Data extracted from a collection
'''

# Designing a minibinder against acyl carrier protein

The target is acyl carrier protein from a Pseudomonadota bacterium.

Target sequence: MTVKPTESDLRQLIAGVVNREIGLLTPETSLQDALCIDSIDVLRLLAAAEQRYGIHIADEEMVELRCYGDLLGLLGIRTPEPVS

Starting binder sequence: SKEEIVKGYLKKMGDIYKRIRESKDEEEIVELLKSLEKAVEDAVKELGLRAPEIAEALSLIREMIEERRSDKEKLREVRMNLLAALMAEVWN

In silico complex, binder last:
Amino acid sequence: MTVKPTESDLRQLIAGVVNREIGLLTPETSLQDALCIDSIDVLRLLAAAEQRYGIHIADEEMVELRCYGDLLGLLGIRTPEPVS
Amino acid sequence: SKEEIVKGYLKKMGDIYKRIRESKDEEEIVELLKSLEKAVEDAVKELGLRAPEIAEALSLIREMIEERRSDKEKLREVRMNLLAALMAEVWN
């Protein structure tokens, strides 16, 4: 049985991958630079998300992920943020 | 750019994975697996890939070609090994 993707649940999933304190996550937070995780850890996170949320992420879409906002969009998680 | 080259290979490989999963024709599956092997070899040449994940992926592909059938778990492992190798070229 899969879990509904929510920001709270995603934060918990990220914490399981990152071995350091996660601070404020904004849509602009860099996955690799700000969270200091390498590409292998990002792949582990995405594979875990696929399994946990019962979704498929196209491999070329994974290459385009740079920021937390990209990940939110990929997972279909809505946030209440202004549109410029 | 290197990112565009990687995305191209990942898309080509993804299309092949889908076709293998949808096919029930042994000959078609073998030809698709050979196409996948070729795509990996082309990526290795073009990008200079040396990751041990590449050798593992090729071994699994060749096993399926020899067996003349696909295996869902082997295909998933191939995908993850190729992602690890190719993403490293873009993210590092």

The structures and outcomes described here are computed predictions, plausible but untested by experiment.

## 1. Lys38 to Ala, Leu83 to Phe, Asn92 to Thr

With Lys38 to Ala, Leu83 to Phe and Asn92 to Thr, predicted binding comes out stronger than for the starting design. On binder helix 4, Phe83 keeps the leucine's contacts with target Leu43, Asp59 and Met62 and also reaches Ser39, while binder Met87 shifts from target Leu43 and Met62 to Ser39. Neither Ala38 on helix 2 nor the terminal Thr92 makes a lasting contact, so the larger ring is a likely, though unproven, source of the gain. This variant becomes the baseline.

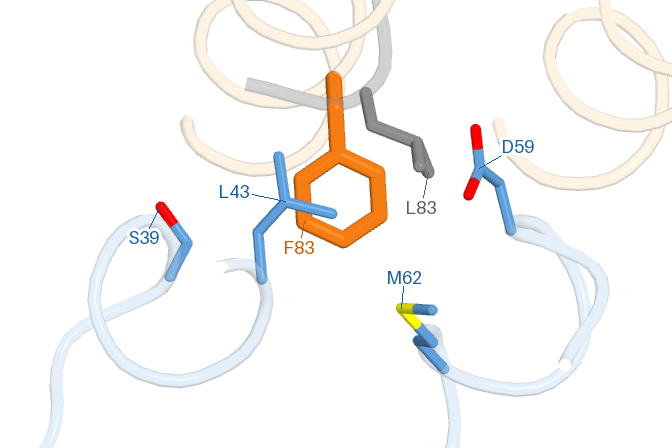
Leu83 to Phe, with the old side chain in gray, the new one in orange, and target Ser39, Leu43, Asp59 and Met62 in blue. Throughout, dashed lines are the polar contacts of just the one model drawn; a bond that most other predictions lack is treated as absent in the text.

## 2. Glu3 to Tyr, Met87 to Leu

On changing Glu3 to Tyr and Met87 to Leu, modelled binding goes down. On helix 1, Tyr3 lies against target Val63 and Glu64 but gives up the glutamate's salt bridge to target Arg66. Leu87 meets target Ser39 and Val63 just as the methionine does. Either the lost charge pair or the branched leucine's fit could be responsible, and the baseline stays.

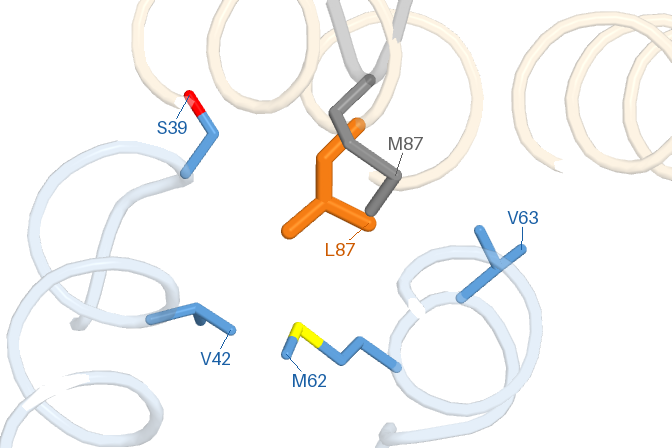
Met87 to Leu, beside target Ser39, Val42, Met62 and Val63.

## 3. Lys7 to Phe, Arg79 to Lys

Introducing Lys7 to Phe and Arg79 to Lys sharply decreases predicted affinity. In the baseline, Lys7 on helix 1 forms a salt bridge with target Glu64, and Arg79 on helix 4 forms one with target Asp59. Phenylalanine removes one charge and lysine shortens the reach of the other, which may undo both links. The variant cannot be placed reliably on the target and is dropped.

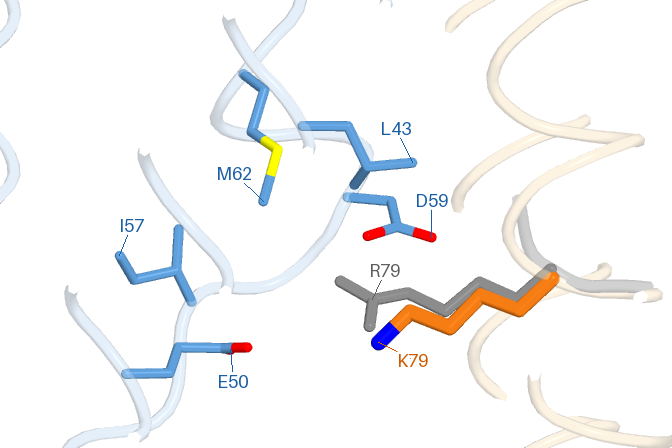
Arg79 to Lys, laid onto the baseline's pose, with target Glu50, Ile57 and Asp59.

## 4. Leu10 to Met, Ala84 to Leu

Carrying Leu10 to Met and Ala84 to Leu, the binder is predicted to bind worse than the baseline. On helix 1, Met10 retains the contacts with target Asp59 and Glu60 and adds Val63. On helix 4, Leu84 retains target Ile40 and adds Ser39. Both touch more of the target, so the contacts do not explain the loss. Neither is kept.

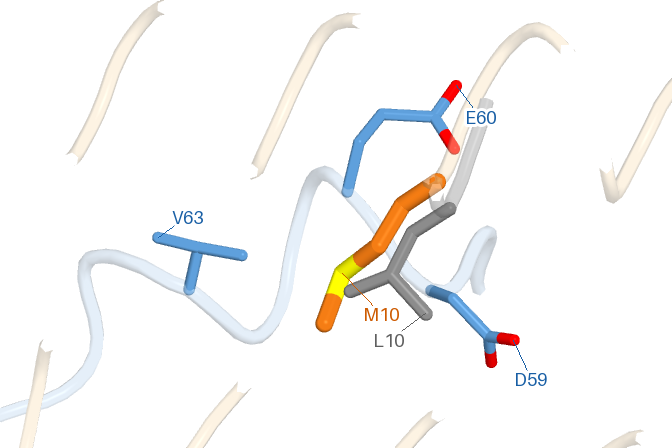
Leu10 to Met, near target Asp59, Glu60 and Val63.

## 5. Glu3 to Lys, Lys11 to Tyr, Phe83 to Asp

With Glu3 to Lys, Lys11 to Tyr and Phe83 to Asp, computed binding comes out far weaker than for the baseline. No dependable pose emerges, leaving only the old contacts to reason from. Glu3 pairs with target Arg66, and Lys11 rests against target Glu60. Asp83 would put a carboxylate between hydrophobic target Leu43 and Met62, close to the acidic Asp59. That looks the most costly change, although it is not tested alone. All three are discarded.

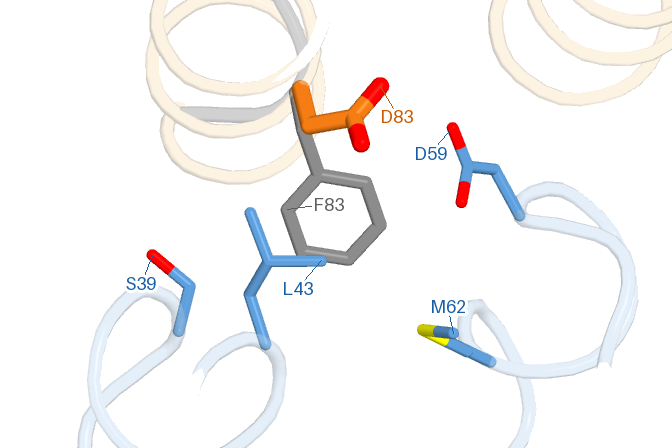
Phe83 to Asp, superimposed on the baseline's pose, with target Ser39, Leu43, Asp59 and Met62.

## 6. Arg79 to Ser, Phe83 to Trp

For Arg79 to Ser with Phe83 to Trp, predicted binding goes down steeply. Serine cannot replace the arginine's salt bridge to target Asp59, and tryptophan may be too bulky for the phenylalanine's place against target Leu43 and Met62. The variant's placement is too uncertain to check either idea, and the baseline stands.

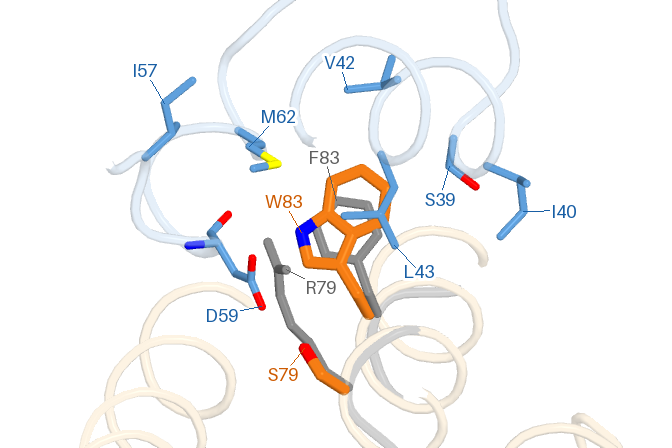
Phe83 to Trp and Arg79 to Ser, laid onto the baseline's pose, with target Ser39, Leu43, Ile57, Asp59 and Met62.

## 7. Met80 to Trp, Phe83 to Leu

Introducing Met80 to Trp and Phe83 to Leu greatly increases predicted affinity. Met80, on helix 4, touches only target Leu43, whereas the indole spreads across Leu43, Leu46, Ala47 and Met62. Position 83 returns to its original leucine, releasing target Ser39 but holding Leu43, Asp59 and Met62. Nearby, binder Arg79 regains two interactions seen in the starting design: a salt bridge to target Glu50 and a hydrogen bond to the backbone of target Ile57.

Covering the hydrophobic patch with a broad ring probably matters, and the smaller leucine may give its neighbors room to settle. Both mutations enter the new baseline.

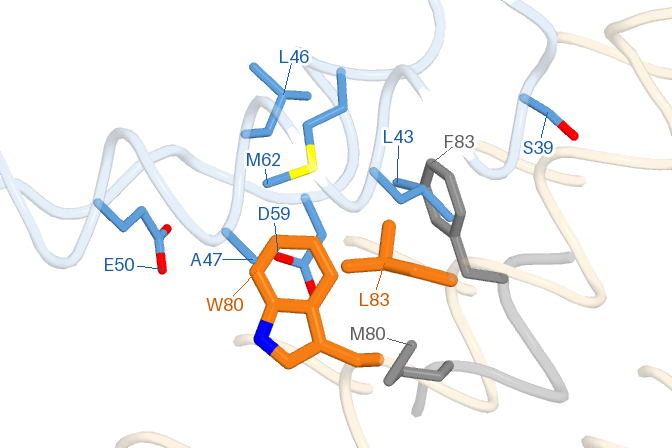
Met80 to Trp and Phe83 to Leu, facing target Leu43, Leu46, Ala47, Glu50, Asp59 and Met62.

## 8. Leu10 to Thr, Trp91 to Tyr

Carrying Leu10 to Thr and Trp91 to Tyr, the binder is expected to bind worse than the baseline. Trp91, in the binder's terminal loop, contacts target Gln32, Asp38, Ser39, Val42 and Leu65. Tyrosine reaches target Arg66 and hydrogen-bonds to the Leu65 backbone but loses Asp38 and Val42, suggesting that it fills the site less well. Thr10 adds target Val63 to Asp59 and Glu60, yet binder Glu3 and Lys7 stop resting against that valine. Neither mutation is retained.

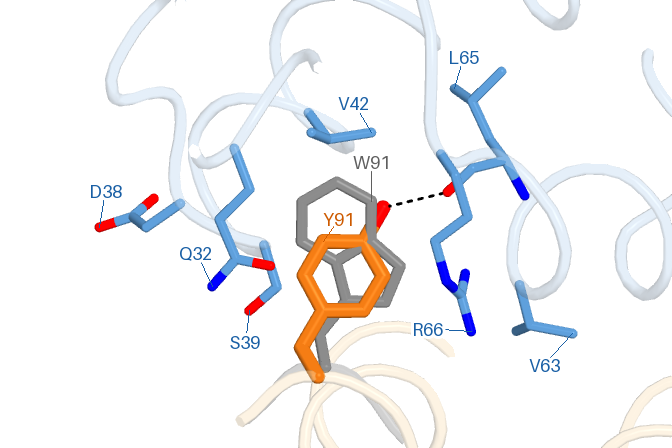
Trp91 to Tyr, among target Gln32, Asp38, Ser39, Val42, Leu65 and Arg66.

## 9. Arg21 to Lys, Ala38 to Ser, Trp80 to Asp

'''

- [TASK DIRECTIONS]: Scan the entries above for the line containing "Met87 to Leu, beside", and copy it and all lines after it exactly, down to and including the line containing "## 3. Lys7 to Phe, Arg79 to Lys".

- [EXERCISE ANSWER]:
Met87 to Leu, beside target Ser39, Val42, Met62 and Val63.

## 3. Lys7 to Phe, Arg79 to Lys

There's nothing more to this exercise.